It is the time of the year when the holidays are over and it’s time for a fresh start. To motivate myself to train further, I will set three goals (often in three sports or disciplines). Aside from the usual crossfit routine, this year I will try these:
- I like to run and have been to some races (and I believe it keeps one fit), but, I have not been running in a while, so I will start a “couch to race” beginner 5K program. This is not too heavy on the body and comes mostly as a relaxation… there is a number of programmes out there, but what I found best in experience is the running times schedule. It is a 12-week program for people who have done little exercise lately. The first 8 weeks are based on time. The running should be gentle as far as effort goes, meaning it will be fat burning and aerobic conditioning. The idea is to keep the heart rate under 75% of heart rate max. The last 4 weeks are based on distance. At this point, you should be able to run pretty much the entire distance at leisure. If you want to use this schedule, please go ahead! The days of the week listed here are just for guidance – run on the days that best suit your schedule.
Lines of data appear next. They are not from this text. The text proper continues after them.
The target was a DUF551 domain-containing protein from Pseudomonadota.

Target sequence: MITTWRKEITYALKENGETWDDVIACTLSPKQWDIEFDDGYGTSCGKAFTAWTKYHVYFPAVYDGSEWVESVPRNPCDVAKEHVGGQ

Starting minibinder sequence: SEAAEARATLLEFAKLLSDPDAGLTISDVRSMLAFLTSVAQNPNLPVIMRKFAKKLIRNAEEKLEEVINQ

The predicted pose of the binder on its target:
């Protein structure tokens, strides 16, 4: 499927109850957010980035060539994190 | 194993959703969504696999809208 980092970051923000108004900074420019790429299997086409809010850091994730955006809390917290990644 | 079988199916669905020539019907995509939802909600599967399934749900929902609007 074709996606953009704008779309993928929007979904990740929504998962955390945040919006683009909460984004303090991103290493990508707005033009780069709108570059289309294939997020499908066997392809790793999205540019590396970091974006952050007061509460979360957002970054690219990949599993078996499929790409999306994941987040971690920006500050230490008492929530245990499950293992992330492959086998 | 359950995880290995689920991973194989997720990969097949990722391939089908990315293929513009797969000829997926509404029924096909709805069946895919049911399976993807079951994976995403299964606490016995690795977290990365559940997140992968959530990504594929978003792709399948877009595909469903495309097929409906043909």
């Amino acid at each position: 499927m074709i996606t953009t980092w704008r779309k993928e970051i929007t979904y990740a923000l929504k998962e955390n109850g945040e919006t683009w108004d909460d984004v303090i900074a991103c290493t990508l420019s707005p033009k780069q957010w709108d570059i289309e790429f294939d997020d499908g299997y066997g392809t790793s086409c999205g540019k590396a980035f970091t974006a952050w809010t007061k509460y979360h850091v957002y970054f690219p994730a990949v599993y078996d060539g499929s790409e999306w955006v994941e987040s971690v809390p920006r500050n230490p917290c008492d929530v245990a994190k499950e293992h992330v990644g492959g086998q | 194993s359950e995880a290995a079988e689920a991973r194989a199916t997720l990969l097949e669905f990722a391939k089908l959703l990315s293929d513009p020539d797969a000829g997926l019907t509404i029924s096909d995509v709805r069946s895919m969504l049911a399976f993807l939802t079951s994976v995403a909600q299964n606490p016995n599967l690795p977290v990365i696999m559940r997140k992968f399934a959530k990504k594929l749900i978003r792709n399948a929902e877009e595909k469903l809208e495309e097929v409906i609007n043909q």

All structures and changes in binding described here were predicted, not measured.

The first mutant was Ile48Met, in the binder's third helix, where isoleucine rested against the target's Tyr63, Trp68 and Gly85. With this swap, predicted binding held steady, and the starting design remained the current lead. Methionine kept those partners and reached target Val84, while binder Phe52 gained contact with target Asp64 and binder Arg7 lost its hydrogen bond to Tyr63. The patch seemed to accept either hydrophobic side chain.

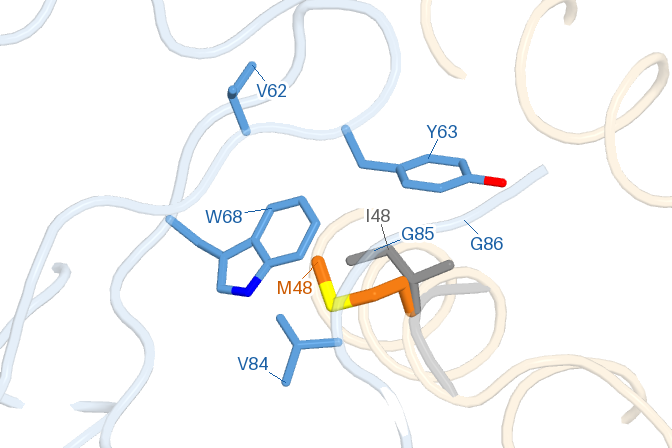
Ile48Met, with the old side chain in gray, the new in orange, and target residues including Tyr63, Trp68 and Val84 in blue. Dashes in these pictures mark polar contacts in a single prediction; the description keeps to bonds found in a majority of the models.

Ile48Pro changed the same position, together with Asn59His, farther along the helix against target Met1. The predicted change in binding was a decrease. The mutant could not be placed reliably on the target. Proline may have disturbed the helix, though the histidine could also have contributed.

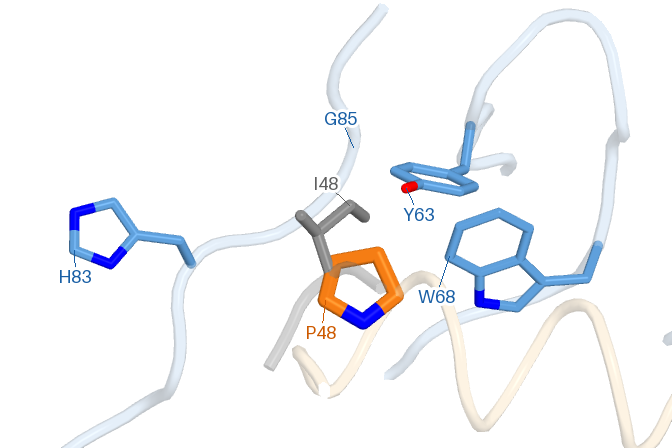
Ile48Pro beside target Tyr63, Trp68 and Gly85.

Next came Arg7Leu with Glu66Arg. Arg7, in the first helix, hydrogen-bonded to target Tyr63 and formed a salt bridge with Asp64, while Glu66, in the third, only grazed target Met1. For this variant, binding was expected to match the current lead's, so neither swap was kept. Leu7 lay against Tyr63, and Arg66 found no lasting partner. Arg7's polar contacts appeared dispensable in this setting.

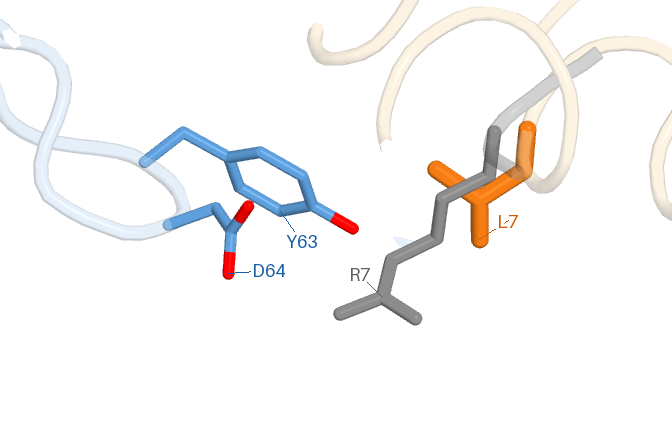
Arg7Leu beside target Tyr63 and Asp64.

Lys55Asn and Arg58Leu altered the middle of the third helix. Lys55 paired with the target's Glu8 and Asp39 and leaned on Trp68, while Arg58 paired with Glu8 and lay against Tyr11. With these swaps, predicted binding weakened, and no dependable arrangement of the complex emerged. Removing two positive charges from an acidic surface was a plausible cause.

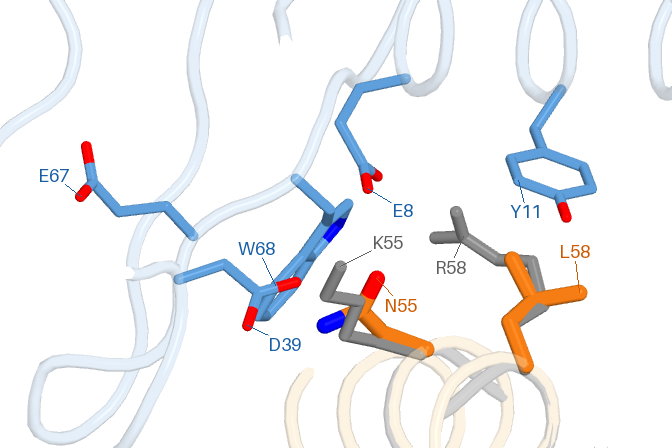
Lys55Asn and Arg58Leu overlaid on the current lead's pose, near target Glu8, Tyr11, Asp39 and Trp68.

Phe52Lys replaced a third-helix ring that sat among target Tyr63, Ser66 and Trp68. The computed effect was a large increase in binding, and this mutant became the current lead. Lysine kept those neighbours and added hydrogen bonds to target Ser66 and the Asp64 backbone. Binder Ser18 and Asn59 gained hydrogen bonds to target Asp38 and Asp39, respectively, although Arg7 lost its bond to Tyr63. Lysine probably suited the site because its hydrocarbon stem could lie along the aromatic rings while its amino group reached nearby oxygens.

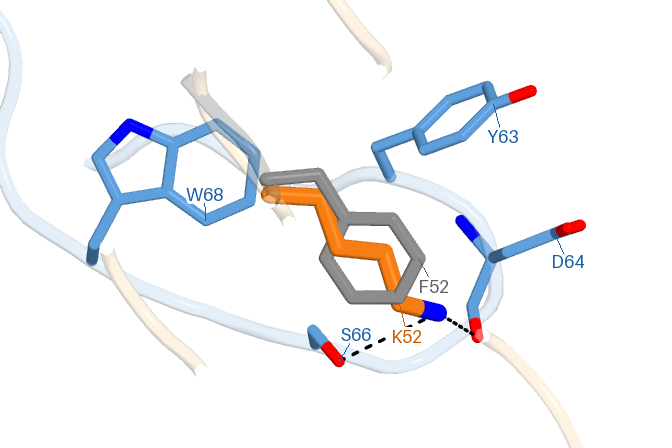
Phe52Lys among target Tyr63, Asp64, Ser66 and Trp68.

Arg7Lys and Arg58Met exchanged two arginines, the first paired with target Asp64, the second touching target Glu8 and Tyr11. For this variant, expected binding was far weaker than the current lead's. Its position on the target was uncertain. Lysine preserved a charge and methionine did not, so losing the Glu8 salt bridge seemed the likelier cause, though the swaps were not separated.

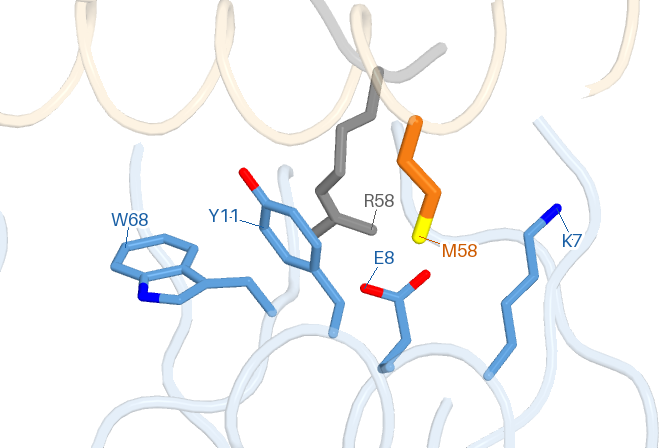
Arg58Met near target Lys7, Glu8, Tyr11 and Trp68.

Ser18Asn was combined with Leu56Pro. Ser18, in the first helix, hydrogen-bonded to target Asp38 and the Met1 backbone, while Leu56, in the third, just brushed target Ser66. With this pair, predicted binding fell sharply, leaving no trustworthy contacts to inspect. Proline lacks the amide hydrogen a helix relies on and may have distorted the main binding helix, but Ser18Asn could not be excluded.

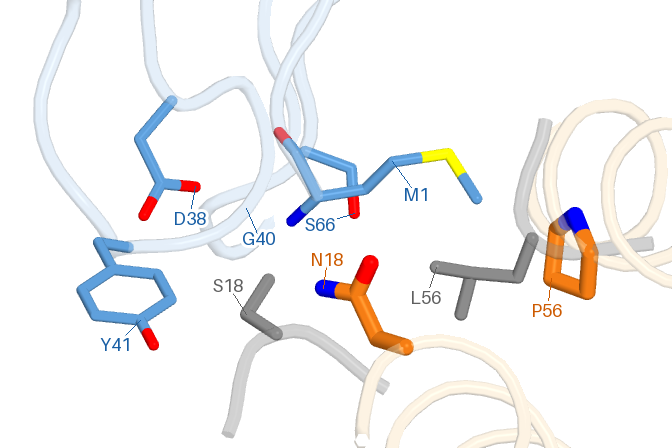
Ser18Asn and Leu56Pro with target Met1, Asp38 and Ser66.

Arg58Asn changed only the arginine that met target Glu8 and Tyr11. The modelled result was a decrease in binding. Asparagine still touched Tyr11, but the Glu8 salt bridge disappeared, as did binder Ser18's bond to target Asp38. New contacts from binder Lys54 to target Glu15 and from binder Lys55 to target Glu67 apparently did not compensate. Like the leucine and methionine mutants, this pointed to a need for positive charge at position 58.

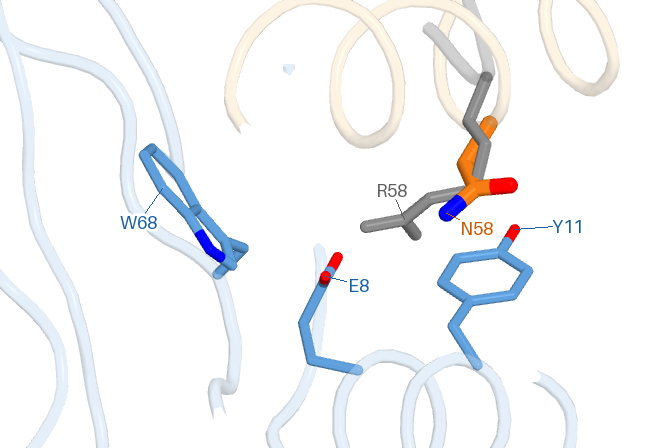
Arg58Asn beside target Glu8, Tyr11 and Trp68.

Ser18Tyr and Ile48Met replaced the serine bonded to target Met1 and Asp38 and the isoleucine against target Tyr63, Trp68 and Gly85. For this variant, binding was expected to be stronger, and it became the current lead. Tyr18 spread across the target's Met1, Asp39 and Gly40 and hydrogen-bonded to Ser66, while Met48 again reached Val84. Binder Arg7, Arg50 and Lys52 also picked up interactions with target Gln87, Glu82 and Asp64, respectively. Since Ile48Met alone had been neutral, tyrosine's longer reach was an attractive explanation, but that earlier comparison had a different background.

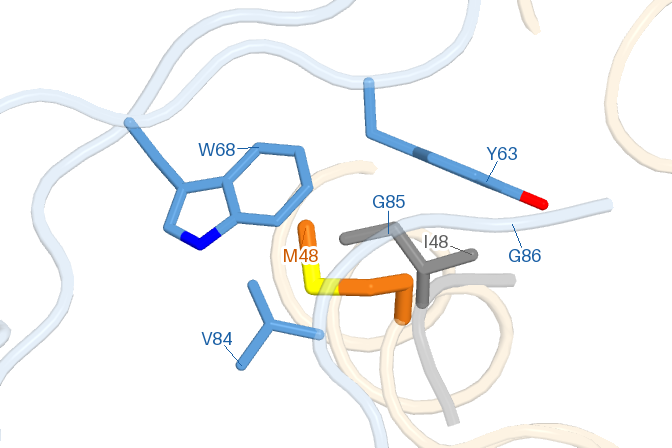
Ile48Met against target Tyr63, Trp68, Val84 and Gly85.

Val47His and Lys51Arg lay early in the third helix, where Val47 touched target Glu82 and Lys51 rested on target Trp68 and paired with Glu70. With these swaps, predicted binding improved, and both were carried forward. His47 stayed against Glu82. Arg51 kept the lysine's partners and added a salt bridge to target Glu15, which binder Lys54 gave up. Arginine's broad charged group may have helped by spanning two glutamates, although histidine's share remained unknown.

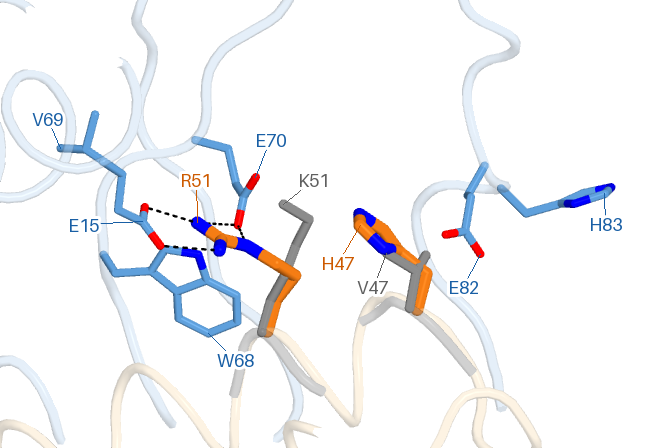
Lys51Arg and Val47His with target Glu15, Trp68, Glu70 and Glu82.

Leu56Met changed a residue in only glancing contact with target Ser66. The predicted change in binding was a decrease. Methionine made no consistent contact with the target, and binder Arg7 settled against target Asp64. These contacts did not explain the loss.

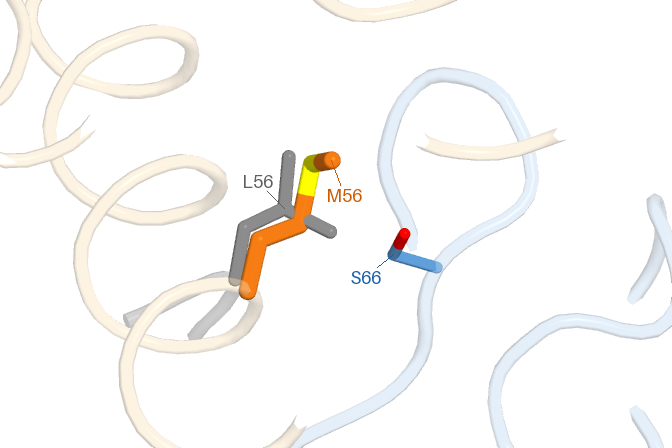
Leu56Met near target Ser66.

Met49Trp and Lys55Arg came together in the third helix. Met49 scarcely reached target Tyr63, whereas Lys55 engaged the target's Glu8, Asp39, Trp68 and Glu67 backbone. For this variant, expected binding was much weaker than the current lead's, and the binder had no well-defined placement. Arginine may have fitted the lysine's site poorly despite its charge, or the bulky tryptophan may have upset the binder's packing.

Goal: a 5K race at the end under 20:00.
Mon Tues Wed Thurs Fri Sat Sun W1 15min off 15min off 15min 20min off W2 15min off 15min off 15min 25min off W3 20min off 20min off 20min 30min off W4 20min off 20min off 20min 30min off W5 25min off 20min off 25min 35min off W6 25min off 30min off 25min 40min off W7 30min off 25min off 30min 45min off W8 30min off 30min off 30min 45min off W9 3 off 3 off 3 4 off W10 3 off 4 off 3 4 off W11 4 off 4 off 4 5 off W12 4 off 4 off 1 5K
- Earlier, I chose some training programs and tried to stick to them. Now, I a retaking a program called the TSC. It is a 90 day schedule which seems pretty well worked out. The diet proposed is basically a paleo diet, which is OK with me. After being in contact with the author, I learned that he doesn’t really want you to stick to the routine letter by letter, just to do the prescribed muscle groups on a prescribed day. I am not allowed to disclose any of the schedule details, but I will review it in full when it is done (in three months time). Goal: finish and review the program.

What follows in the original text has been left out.